======== EXERCISE DATA ========

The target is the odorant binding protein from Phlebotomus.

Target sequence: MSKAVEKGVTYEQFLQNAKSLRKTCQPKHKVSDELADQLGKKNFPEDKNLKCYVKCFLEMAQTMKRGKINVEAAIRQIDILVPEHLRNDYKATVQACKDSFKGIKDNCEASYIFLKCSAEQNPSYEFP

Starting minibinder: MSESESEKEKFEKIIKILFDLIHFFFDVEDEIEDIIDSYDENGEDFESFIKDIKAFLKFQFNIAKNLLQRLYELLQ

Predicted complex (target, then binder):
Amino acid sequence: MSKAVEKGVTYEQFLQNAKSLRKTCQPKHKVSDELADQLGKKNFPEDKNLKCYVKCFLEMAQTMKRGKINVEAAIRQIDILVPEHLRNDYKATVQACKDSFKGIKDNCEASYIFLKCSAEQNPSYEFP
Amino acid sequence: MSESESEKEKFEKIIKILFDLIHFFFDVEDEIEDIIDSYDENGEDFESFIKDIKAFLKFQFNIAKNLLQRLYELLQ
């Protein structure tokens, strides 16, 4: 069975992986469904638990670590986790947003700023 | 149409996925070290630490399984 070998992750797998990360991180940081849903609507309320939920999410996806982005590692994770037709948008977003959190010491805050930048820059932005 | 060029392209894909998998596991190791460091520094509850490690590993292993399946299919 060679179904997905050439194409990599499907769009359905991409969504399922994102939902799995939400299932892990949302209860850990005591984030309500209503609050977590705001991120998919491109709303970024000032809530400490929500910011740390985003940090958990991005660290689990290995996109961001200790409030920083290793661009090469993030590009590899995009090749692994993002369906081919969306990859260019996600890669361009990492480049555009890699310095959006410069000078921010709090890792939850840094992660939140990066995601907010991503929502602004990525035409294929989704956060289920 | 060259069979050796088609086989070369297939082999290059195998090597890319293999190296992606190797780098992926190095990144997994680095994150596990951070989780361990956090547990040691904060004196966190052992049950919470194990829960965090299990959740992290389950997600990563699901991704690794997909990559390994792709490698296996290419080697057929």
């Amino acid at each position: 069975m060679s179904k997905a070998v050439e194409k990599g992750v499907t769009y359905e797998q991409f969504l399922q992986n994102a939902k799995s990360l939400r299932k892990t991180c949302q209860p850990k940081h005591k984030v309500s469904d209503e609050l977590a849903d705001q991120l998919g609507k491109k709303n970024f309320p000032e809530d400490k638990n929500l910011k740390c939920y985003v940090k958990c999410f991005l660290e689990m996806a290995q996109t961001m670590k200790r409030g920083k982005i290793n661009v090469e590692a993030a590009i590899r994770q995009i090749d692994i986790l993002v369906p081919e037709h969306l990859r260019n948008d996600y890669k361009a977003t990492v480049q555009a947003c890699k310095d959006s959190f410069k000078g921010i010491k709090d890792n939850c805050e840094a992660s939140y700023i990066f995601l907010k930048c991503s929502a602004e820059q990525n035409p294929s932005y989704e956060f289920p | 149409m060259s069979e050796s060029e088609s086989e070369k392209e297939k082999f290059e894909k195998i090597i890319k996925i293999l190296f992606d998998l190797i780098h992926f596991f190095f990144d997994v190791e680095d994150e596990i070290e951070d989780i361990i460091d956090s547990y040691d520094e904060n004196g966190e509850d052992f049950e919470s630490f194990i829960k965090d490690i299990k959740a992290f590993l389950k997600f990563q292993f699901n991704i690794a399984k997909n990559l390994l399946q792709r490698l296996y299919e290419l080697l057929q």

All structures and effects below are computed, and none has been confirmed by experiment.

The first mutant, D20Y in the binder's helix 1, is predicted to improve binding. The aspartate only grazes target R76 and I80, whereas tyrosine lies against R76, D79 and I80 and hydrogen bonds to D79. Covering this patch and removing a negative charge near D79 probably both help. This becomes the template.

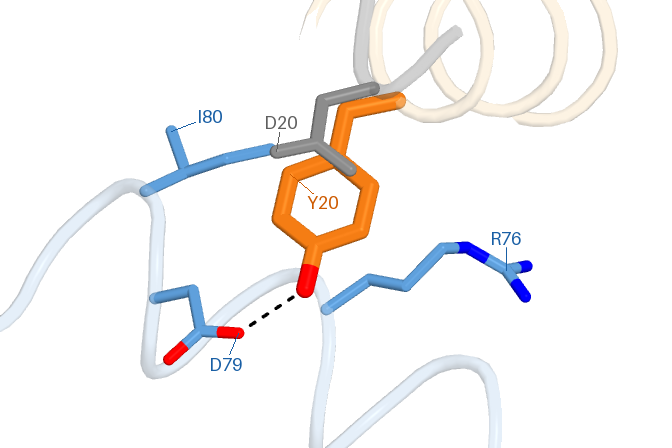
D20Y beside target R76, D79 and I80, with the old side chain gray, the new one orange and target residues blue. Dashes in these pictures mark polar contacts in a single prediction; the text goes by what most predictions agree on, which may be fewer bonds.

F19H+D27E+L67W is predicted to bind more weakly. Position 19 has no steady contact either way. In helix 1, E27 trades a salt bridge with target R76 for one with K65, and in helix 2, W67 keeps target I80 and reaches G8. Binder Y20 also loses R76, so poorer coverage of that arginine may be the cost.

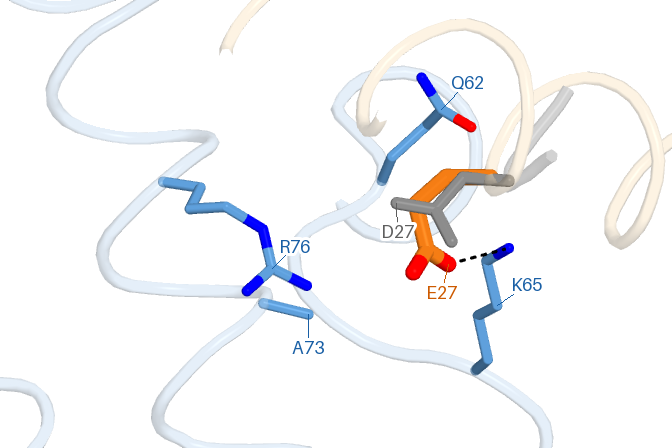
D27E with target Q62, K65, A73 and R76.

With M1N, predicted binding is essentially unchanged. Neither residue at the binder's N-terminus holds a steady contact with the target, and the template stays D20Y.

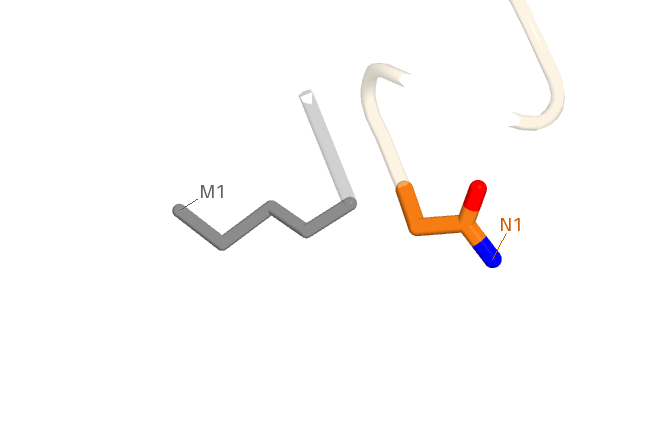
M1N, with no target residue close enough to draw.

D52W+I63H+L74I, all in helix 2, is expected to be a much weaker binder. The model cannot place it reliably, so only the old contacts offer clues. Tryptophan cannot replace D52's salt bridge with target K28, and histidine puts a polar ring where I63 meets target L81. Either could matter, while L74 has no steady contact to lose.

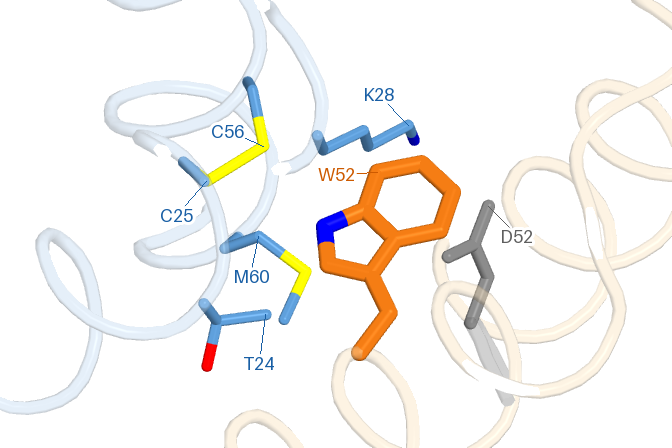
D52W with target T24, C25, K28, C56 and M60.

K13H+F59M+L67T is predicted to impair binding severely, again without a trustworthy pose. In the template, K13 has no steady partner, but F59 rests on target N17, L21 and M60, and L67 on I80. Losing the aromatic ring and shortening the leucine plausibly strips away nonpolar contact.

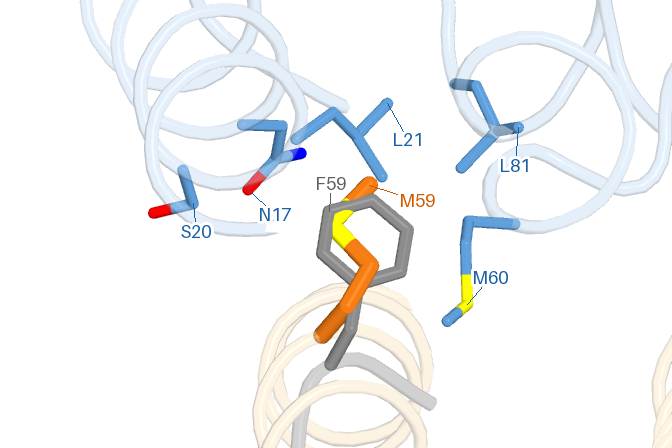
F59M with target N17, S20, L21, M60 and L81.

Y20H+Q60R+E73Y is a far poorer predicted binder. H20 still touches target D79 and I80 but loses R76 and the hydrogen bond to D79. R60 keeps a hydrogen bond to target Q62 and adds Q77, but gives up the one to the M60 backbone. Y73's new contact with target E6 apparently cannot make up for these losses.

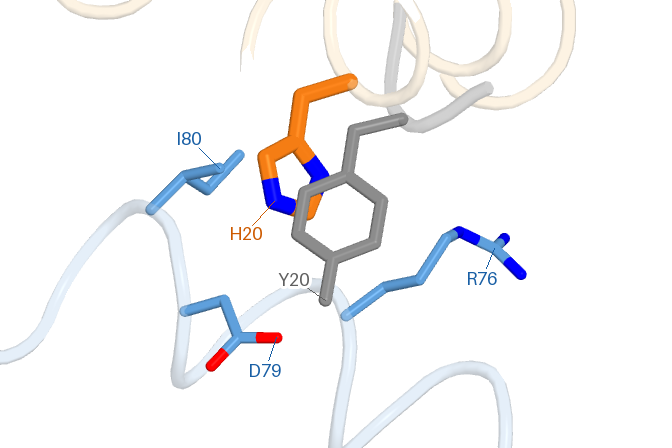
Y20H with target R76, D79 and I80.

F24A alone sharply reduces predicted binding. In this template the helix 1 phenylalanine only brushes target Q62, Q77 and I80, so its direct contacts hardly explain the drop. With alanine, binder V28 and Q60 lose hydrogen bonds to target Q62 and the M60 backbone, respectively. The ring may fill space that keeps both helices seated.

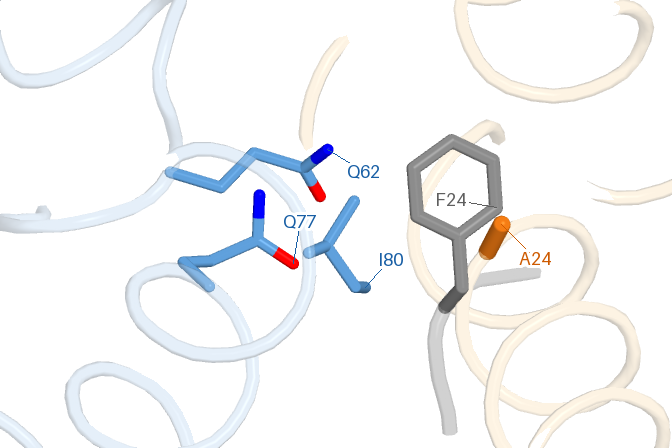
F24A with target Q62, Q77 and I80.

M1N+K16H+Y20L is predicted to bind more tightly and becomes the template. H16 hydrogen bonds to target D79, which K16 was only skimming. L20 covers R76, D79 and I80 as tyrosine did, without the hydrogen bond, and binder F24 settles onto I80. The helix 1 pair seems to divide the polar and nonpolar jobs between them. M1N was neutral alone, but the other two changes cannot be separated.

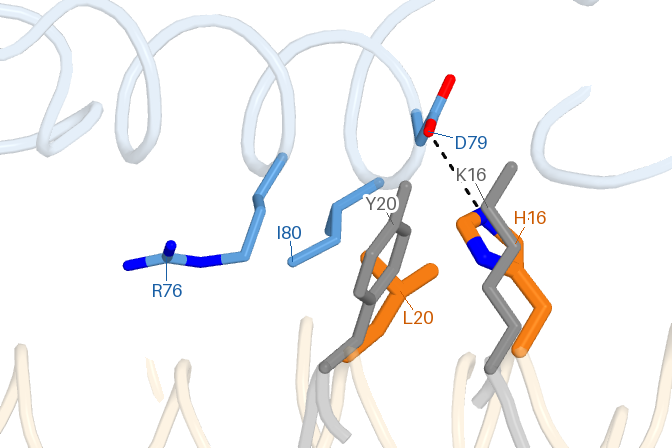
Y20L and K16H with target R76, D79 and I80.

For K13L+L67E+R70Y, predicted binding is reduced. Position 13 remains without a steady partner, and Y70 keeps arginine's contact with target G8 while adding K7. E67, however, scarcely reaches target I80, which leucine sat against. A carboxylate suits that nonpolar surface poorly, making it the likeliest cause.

========

REQUIRED WORK: Say how many lines in the records contain the word "MSKAVEKGVTYEQFLQNAKSLRKTCQPKHKVSDELADQLGKKNFPEDKNLKCYVKCFLEMAQTMKRGKINVEAAIRQIDILVPEHLRNDYKATVQACKDSFKGIKDNCEASYIFLKCSAEQNPSYEFP". Nothing but the number is required.

RESPONSE TO THIS TASK: 2